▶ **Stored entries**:
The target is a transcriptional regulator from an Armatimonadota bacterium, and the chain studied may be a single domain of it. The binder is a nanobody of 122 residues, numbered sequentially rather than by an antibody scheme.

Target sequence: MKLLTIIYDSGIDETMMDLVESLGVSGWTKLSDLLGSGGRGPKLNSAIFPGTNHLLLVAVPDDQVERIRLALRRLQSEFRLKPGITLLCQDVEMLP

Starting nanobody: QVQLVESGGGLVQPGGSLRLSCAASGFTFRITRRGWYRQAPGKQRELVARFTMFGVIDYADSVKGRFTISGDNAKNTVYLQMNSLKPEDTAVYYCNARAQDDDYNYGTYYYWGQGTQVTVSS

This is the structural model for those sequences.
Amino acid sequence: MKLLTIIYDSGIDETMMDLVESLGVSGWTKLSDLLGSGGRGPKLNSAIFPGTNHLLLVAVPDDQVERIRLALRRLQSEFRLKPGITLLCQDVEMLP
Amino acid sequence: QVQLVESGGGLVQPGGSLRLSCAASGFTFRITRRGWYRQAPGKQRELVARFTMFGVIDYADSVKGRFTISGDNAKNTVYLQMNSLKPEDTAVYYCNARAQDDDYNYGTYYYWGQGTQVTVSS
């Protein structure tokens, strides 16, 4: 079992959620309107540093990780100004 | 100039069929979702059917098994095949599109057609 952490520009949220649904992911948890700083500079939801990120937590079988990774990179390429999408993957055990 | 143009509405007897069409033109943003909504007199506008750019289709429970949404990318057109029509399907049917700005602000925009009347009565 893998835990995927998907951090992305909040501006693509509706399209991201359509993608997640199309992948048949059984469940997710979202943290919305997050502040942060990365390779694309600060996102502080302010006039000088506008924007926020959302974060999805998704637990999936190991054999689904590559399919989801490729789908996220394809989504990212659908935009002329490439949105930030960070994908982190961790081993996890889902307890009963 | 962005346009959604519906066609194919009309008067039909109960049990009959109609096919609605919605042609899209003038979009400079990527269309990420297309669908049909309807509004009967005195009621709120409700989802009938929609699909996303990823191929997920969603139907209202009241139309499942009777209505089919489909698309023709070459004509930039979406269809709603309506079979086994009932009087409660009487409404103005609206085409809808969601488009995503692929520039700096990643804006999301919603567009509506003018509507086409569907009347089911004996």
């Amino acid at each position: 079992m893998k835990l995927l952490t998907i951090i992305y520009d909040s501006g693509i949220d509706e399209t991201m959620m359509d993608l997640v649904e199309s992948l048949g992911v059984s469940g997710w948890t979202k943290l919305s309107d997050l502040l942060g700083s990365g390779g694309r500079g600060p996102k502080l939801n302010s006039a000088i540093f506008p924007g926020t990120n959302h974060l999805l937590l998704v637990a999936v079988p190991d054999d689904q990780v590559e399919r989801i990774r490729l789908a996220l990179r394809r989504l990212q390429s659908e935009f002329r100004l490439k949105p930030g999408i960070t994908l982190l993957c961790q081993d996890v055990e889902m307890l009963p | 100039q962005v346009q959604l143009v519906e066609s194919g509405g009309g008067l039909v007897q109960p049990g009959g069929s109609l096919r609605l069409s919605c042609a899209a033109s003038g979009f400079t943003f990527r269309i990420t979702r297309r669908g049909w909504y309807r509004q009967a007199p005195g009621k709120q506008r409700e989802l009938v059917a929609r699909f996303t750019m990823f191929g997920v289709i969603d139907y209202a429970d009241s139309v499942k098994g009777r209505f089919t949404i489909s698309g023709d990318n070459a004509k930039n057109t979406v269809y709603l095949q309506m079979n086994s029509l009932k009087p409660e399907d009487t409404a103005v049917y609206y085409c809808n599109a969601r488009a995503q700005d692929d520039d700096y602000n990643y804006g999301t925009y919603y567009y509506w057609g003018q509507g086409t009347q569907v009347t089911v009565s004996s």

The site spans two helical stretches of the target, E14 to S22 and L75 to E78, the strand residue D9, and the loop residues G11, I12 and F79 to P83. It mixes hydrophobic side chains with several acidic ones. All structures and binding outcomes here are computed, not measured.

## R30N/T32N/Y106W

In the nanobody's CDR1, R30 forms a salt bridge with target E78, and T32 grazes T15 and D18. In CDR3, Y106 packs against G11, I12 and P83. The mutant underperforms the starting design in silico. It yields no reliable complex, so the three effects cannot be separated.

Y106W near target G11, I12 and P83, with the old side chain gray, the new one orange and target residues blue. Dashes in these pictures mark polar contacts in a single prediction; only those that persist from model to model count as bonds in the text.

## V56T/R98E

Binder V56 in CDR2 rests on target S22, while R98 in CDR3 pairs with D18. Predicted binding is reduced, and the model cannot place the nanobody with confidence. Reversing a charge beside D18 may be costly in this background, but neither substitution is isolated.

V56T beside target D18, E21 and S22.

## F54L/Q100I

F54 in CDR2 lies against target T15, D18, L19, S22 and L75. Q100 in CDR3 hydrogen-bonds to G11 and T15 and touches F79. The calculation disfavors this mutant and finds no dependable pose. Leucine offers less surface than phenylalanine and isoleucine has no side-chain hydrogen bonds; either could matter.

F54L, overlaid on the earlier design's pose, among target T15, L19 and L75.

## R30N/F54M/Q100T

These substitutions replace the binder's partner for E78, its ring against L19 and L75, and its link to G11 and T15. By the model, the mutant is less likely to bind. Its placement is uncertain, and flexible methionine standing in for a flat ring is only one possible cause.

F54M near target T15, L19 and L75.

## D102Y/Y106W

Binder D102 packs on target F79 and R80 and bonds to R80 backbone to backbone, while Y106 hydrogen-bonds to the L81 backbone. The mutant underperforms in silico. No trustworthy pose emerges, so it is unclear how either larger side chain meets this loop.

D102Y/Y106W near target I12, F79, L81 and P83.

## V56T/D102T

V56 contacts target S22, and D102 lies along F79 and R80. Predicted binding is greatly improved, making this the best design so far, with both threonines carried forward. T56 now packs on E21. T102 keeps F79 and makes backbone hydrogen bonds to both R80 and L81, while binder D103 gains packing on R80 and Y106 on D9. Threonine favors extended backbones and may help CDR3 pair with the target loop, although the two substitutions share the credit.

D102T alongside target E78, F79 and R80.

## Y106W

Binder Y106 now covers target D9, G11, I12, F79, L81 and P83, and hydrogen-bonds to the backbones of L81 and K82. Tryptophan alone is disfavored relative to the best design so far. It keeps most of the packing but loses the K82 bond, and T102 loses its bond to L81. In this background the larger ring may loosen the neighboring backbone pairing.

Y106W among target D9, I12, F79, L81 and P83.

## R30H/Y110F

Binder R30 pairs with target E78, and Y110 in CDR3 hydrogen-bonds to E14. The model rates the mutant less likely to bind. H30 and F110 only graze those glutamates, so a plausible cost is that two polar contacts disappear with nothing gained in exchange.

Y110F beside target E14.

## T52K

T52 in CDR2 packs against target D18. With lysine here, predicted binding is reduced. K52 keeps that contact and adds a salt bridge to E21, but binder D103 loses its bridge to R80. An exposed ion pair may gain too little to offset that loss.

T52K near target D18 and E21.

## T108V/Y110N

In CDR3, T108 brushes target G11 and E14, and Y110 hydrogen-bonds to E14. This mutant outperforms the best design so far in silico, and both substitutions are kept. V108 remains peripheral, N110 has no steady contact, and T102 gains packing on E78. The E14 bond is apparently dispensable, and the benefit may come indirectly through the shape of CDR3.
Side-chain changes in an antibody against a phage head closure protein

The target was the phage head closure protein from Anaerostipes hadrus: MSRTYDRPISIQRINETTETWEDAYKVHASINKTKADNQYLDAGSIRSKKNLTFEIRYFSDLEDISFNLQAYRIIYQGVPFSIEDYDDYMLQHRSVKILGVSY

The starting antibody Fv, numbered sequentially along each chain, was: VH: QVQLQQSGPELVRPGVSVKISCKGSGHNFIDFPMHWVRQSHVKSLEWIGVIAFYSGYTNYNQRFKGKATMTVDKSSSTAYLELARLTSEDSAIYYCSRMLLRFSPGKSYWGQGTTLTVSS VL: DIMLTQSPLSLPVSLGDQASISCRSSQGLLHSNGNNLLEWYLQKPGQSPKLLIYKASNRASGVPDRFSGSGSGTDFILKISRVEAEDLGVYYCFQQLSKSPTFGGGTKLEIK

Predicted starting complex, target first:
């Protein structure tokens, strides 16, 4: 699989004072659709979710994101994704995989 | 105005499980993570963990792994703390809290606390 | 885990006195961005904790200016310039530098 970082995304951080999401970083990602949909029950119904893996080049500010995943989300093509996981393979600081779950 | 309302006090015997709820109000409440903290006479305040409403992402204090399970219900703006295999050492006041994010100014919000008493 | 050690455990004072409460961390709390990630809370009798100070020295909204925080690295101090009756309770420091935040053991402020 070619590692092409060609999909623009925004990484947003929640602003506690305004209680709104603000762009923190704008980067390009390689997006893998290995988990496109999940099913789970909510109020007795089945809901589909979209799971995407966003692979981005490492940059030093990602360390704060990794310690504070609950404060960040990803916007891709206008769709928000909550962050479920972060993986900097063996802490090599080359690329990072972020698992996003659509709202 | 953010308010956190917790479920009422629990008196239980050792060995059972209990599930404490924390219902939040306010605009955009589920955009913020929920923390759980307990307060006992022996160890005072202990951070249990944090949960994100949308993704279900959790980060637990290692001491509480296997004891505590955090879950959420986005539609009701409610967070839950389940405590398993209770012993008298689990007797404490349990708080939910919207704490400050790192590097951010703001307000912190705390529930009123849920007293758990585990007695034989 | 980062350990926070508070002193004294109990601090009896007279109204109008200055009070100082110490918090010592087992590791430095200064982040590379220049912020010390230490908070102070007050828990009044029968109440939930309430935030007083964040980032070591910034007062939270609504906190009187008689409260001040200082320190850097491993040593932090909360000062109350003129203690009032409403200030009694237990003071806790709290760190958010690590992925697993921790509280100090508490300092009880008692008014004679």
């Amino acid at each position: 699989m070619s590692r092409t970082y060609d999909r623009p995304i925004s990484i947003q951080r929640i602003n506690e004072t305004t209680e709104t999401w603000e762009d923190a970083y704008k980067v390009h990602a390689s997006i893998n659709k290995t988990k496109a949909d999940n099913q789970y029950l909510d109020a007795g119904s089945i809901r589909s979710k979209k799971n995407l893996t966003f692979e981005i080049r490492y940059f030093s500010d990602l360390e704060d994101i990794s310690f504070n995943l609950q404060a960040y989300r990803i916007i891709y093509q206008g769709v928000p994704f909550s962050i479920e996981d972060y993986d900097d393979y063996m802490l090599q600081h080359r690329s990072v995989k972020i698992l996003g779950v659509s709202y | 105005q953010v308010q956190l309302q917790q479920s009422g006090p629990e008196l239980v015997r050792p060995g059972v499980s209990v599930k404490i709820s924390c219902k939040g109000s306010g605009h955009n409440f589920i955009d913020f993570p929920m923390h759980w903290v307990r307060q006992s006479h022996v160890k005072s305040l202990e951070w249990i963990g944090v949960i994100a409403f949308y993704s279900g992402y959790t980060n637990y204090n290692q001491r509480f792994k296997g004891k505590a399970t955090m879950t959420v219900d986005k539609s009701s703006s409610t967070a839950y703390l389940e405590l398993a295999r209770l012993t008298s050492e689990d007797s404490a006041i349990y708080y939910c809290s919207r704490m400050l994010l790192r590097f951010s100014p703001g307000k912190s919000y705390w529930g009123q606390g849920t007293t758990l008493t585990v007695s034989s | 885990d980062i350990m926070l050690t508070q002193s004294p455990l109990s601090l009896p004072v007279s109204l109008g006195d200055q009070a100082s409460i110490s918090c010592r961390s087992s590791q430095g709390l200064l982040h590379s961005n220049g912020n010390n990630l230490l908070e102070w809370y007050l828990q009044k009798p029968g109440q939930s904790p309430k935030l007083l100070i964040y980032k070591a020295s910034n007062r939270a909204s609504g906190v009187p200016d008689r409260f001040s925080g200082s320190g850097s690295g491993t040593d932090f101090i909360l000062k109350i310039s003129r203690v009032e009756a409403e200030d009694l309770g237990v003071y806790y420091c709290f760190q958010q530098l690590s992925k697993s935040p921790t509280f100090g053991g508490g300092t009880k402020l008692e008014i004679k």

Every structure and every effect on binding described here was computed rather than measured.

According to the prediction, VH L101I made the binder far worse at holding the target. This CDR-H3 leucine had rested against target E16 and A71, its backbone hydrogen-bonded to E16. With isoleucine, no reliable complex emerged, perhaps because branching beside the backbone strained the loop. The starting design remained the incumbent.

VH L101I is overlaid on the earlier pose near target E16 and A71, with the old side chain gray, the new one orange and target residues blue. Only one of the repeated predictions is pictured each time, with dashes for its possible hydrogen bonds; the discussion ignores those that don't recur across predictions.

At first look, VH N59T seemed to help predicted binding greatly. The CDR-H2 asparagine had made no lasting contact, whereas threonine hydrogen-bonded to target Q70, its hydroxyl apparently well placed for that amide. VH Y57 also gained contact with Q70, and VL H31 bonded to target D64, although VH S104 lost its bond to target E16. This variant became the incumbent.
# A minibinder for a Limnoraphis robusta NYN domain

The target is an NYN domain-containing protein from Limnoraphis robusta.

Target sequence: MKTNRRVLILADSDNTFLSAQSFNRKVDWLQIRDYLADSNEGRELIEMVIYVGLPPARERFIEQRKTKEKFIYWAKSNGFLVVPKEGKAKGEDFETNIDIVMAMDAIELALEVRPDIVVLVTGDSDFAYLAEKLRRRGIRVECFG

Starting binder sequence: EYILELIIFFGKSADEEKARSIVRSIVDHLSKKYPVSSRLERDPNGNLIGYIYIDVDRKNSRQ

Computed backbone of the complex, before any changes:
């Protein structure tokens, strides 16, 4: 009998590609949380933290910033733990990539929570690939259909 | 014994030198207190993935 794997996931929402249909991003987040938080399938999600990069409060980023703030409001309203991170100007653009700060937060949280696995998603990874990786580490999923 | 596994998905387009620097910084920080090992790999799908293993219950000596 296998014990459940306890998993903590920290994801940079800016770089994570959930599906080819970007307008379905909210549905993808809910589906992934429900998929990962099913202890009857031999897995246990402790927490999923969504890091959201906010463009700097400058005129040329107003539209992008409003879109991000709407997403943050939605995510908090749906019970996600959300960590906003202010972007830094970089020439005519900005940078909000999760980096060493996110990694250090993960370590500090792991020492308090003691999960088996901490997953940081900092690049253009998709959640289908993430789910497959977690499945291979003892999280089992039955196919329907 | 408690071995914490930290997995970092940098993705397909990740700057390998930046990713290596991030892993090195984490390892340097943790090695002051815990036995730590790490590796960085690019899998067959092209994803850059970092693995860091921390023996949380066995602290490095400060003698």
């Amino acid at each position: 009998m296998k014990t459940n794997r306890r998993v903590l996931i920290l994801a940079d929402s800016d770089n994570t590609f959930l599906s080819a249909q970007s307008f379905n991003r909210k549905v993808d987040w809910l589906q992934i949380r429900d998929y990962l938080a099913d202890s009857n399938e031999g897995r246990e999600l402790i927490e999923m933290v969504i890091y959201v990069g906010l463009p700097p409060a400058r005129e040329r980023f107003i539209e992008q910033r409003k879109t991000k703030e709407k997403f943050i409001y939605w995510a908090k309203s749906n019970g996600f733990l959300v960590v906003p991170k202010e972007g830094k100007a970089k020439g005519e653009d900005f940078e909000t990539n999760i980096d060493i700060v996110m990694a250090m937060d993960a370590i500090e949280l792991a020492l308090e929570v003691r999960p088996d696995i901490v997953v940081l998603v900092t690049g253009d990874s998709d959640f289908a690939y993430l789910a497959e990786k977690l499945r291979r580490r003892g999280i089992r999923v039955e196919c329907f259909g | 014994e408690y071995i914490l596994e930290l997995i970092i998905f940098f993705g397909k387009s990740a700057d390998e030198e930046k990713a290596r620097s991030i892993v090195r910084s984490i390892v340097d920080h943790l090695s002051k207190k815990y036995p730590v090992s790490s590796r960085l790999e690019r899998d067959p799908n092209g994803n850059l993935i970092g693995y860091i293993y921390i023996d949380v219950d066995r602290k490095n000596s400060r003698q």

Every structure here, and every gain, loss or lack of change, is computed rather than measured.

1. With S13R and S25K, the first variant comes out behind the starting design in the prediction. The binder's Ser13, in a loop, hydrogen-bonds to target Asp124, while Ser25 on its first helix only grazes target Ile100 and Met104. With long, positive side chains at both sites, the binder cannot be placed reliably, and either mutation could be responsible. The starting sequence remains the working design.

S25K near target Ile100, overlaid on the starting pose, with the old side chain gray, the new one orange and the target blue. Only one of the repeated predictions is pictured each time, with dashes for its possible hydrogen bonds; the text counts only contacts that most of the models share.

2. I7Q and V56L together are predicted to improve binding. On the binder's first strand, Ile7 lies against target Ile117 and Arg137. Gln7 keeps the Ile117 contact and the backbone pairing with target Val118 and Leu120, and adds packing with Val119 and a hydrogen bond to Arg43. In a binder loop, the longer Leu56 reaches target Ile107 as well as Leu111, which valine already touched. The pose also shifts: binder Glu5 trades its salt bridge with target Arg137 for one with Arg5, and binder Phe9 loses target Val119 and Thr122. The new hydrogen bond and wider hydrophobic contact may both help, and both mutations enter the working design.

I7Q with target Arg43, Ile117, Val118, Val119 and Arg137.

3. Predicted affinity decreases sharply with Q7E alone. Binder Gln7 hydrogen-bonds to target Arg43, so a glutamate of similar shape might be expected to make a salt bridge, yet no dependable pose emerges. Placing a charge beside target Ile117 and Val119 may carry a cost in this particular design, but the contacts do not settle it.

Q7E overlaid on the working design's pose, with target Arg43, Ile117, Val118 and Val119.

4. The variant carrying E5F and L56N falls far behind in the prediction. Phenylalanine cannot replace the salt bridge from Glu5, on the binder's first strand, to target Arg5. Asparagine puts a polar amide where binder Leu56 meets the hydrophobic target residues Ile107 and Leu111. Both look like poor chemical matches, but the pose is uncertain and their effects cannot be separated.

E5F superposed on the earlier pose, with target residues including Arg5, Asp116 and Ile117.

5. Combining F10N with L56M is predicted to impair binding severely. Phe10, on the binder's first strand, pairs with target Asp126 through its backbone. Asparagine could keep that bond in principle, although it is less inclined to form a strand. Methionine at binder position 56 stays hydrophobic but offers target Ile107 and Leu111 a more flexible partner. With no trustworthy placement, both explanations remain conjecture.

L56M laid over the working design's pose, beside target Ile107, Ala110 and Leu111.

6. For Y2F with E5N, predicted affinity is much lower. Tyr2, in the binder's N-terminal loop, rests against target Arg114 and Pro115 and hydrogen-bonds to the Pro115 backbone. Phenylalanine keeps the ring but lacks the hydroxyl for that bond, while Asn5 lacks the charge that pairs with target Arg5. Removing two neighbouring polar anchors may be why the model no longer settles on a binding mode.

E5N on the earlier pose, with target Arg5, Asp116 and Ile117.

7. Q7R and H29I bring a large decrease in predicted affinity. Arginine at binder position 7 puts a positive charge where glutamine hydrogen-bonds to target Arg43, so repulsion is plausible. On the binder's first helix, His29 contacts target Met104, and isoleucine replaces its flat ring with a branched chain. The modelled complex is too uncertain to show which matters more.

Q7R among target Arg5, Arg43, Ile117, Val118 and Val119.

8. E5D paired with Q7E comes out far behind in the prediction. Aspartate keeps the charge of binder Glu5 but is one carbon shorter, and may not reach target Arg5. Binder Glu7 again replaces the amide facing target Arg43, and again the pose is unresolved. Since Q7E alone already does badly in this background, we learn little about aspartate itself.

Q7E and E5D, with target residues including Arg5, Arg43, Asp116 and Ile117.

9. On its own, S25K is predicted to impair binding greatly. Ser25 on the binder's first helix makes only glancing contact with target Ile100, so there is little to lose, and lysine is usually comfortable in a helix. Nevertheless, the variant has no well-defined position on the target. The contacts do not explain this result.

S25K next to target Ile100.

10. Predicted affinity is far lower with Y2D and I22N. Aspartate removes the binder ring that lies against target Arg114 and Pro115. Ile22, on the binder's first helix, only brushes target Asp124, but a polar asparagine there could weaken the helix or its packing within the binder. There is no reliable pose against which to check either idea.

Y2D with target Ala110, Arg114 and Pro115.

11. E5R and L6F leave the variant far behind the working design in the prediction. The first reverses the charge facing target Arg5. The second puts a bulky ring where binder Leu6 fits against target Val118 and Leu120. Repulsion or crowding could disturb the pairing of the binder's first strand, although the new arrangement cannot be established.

▶ **Your goal**:
An exact copy of the lines above, from the one containing "The site spans" down to the one containing "## F54L/Q100I" and including both, is the whole answer; retype it and nothing else.

▶ **Reply to the exercise**:
The site spans two helical stretches of the target, E14 to S22 and L75 to E78, the strand residue D9, and the loop residues G11, I12 and F79 to P83. It mixes hydrophobic side chains with several acidic ones. All structures and binding outcomes here are computed, not measured.

## R30N/T32N/Y106W

In the nanobody's CDR1, R30 forms a salt bridge with target E78, and T32 grazes T15 and D18. In CDR3, Y106 packs against G11, I12 and P83. The mutant underperforms the starting design in silico. It yields no reliable complex, so the three effects cannot be separated.

Y106W near target G11, I12 and P83, with the old side chain gray, the new one orange and target residues blue. Dashes in these pictures mark polar contacts in a single prediction; only those that persist from model to model count as bonds in the text.

## V56T/R98E

Binder V56 in CDR2 rests on target S22, while R98 in CDR3 pairs with D18. Predicted binding is reduced, and the model cannot place the nanobody with confidence. Reversing a charge beside D18 may be costly in this background, but neither substitution is isolated.

V56T beside target D18, E21 and S22.

## F54L/Q100I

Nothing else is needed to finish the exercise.